Why It Matters in E-commerce
- Zero-typing discovery: Great for mobile and vague needs (“I want this vibe”).
- Long-tail rescue: Finds alternates when keywords don’t align.
- Substitution & upsell: Suggest in-stock or higher-margin equivalents.
Best Practices
- Hybrid similarity: Blend attribute, lexical, and vector signals.
- Freshness: Refresh embeddings on content changes; demote OOS variants.
- Controls: Size/fit/compatibility filters first; add price/brand caps to avoid wild jumps.

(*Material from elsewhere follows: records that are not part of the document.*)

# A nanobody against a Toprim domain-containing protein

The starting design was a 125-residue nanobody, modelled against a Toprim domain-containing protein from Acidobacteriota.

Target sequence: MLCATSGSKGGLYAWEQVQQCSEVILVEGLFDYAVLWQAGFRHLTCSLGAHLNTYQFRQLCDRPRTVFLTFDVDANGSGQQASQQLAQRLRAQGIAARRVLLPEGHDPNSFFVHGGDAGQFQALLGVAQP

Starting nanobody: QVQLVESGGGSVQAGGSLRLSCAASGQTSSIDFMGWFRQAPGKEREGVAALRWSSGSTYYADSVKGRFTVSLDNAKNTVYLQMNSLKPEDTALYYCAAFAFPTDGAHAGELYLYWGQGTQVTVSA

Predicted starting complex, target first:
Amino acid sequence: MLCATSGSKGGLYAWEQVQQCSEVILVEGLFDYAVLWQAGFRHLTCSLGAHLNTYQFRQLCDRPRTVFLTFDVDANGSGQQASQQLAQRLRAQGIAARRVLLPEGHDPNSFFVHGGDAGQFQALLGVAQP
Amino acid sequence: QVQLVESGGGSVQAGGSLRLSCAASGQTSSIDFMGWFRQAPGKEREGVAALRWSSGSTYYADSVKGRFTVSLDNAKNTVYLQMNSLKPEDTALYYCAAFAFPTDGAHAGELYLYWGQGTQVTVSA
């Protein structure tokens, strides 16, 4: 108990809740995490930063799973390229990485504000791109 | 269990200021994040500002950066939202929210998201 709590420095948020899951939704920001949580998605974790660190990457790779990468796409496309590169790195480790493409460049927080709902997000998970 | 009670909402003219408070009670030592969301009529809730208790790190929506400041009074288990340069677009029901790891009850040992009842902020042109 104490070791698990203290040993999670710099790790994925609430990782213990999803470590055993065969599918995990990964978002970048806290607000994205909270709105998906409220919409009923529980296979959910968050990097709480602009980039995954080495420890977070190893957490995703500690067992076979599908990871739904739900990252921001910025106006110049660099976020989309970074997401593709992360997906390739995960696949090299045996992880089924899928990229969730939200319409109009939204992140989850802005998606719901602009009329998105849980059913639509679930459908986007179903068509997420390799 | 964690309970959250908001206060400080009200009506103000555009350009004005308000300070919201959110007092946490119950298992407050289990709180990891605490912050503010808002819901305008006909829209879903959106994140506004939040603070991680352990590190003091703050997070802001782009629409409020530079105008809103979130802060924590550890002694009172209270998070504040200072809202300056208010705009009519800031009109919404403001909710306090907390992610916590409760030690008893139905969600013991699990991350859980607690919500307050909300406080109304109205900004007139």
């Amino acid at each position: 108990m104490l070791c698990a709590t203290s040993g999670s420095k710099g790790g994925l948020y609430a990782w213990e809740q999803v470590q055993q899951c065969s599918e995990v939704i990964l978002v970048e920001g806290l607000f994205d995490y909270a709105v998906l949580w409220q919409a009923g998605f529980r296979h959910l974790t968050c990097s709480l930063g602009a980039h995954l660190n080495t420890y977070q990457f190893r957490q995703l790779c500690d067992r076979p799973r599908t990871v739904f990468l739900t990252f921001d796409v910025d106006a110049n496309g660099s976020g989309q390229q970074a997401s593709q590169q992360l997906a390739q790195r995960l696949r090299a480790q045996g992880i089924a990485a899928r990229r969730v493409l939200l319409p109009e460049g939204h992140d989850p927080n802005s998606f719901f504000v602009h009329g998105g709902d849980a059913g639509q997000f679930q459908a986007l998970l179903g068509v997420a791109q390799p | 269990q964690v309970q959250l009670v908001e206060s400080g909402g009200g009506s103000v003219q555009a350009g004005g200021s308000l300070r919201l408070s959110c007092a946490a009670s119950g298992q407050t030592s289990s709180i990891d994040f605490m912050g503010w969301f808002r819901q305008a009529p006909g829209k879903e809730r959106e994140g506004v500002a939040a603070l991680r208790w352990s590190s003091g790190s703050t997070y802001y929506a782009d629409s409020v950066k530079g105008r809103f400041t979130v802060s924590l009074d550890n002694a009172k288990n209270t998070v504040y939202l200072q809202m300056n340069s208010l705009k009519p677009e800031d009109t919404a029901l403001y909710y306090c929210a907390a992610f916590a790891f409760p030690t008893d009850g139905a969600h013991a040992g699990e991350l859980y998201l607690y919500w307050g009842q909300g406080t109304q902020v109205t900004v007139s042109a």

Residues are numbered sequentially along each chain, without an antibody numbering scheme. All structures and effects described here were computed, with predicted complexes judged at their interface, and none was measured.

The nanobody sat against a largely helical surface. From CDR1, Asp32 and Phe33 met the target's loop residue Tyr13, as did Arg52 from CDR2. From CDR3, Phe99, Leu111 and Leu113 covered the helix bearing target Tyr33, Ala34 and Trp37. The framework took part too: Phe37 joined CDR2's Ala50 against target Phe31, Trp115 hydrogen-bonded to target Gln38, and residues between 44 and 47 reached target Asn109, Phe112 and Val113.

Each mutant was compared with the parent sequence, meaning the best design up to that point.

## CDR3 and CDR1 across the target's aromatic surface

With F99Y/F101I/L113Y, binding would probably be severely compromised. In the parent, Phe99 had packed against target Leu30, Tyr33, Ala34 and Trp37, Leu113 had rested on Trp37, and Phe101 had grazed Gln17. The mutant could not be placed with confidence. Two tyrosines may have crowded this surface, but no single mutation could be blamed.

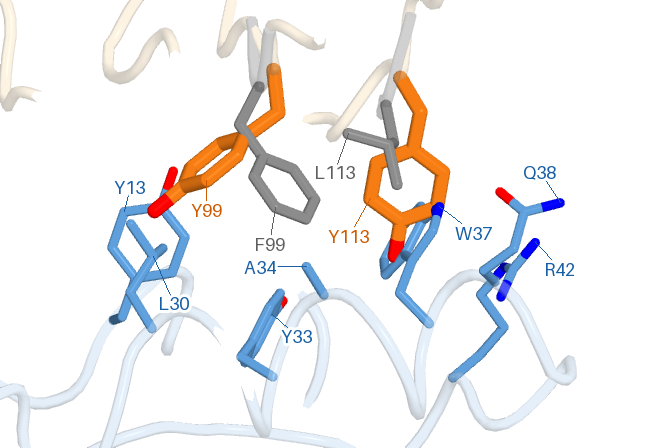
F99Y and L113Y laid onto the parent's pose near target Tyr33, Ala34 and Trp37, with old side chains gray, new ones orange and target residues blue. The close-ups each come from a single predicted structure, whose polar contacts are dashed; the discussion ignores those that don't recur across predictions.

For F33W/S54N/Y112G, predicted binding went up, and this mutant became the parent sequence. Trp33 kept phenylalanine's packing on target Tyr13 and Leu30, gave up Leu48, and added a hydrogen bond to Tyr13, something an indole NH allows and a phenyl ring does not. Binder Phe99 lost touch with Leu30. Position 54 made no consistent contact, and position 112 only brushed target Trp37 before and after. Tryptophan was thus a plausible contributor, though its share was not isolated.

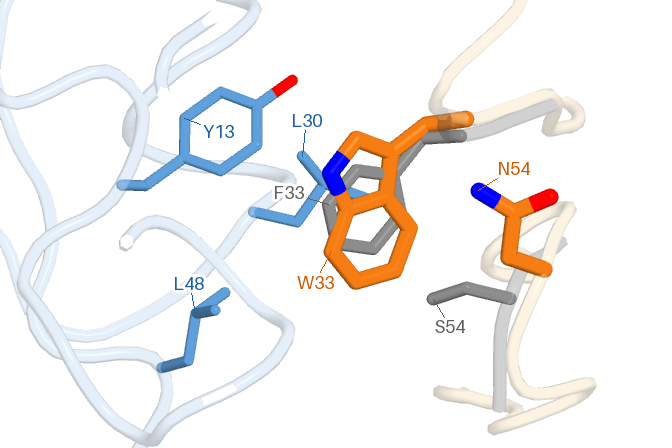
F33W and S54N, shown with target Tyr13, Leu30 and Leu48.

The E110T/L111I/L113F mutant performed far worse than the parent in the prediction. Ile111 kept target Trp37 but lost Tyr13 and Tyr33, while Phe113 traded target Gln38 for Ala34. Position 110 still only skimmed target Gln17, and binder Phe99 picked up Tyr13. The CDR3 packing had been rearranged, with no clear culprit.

- UX: “More like this” button on PDPs; chips to tweak brand/price/size.
- Metrics: CTR@k, conversion, attachment rate, and “OOS → substitute” saves.
Challenges
- Stale embeddings, look-alike but wrong fit, image background noise, and cold-start items.
Examples
- Upload boot photo → returns waterproof trail boots with similar silhouette and GORE-TEX tag.
- PDP for GPU → QBE shows compatible power supplies and cables.
Summary
QBE turns a product or image into a powerful search. Use hybrid similarity with clear guardrails to surface close, in-stock alternatives users will actually buy.